CCIM Q&A: Surviving and Thriving Amid Disruption
A 40-year veteran of commercial real estate, Blaine Strickland, CCIM, has succeeded as a broker, manager, consultant, and coach. His second book, “Adapt,” discusses the commercial real estate industry’s readiness to react and improve amid disruptive forces in
technology, demographics, and global markets. Published in March, just as the COVID-19 pandemic slammed the brakes on the global economy, Strickland’s work focuses solely on disruptive forces within commercial real estate, as opposed to worldwide public health disasters.
We spoke with him about challenges and opportunities tied to disruption, along with his personal experience in commercial real estate.
Listen to the full podcast episode, Adapting to Disruption in Commercial Real Estate with Blaine Strickland.
CIRE: “Adapt” covers plenty of disruptors, some of which are already game changers in commercial real estate. You discuss online auctions as a potential area of opportunity. How could the industry best leverage this business practice?
Blaine Strickland, CCIM: In 2012, I watched two brokers use the Ten-X platform to sell a neighborhood shopping center. And I was like, “What? I’ve never seen that. How can that be?” The real estate was not distressed. It was a complicated property, with plenty of tenants along
with vacant space. It’s a complex animal, and yet they pulled it off.
The lenders took the real estate back and then employed special servicers to dispose of it. A bank has loan officers and a very small staff associated with real estate that it has to take back and continue to own. Banks want to move that away from themselves as quickly as possible. Certainty is important and
the auction provides it, because the whole world knows that the auction is going to occur on this date. As the seller, it’s pretty exciting to think, “Wow, it’s 1:30 in the afternoon now, and my property will be under contract in a few hours and closed within 30 days.” In the last 10 years, it has become a
more valuable and legitimate sales strategy for brokers to use on an everyday basis.
But what would happen if the quarantine effect lasted another six months? If tenants can’t make rent and property owners can’t make their payments, all of a sudden, it’s like a stranglehold. The banks definitely do not want to take a bunch of real estate back at the same time.

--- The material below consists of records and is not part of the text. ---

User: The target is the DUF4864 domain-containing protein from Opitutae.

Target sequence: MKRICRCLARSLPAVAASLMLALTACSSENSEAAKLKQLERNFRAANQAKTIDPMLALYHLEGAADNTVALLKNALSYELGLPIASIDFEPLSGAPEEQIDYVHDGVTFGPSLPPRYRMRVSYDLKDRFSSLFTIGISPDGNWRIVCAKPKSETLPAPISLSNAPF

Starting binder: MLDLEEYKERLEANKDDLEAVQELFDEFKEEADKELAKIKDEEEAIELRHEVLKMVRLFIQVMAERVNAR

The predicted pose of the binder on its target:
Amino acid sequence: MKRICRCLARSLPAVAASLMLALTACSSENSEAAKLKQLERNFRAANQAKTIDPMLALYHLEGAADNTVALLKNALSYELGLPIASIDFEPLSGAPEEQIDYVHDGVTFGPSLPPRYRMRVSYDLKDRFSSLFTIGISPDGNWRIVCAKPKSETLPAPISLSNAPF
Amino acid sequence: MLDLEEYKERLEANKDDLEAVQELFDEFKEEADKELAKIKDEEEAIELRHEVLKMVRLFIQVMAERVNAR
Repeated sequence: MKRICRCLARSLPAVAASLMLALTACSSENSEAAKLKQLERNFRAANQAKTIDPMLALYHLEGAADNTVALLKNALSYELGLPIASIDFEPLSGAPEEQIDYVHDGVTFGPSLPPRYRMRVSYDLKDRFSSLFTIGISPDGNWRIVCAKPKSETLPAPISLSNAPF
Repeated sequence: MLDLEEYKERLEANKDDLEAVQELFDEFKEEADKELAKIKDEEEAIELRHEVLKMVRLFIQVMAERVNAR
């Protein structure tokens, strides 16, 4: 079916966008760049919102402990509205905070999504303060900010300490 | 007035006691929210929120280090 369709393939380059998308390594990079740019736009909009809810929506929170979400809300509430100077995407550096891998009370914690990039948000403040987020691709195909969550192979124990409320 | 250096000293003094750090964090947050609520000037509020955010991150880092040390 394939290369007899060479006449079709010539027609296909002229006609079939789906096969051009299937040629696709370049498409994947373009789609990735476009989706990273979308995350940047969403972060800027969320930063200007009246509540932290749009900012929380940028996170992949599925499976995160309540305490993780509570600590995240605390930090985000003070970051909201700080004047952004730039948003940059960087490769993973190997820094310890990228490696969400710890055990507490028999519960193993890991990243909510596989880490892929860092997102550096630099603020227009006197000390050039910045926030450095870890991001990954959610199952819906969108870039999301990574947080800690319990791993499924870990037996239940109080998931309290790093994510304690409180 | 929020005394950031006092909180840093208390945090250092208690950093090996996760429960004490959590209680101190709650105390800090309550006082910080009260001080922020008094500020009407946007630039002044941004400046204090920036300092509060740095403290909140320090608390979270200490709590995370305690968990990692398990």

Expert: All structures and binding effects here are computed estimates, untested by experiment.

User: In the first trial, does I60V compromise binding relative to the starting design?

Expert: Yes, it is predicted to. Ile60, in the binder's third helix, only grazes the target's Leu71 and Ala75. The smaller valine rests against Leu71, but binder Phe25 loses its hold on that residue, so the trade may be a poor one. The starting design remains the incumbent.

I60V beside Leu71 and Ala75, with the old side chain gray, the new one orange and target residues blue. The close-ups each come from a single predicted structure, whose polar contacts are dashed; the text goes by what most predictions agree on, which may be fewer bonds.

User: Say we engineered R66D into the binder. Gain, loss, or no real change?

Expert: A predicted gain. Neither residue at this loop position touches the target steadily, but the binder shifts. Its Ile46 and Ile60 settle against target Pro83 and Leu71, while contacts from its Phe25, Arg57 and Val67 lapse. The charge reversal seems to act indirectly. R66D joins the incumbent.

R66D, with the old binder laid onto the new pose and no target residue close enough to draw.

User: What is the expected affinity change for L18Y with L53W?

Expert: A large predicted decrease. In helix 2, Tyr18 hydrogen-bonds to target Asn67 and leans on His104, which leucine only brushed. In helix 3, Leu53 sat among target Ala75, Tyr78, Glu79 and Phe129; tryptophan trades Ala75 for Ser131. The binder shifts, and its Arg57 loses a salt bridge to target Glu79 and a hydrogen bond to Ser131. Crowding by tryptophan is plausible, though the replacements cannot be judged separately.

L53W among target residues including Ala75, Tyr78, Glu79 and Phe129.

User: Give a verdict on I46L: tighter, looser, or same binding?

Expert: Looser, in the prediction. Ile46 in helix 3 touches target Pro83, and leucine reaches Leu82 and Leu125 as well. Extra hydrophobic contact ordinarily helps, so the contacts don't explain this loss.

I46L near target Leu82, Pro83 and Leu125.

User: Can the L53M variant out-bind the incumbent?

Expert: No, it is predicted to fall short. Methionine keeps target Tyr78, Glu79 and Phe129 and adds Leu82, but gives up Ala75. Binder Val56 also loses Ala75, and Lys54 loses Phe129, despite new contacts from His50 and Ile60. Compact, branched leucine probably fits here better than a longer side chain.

You could see a situation evolve
where the primary players — the landlords and lenders — would want that certainty. Guess what? We’re back in a moment where certainty becomes extremely important. The borrower is stuck. They haven’t made payments in six months but the lender doesn’t want to take back the property. They could work together and
decide to put the property in a commercial auction. These kinds of economic swings could really cause this to be a very valuable channel. So 10 years ago, it didn’t seem possible, and now it’s completely viable.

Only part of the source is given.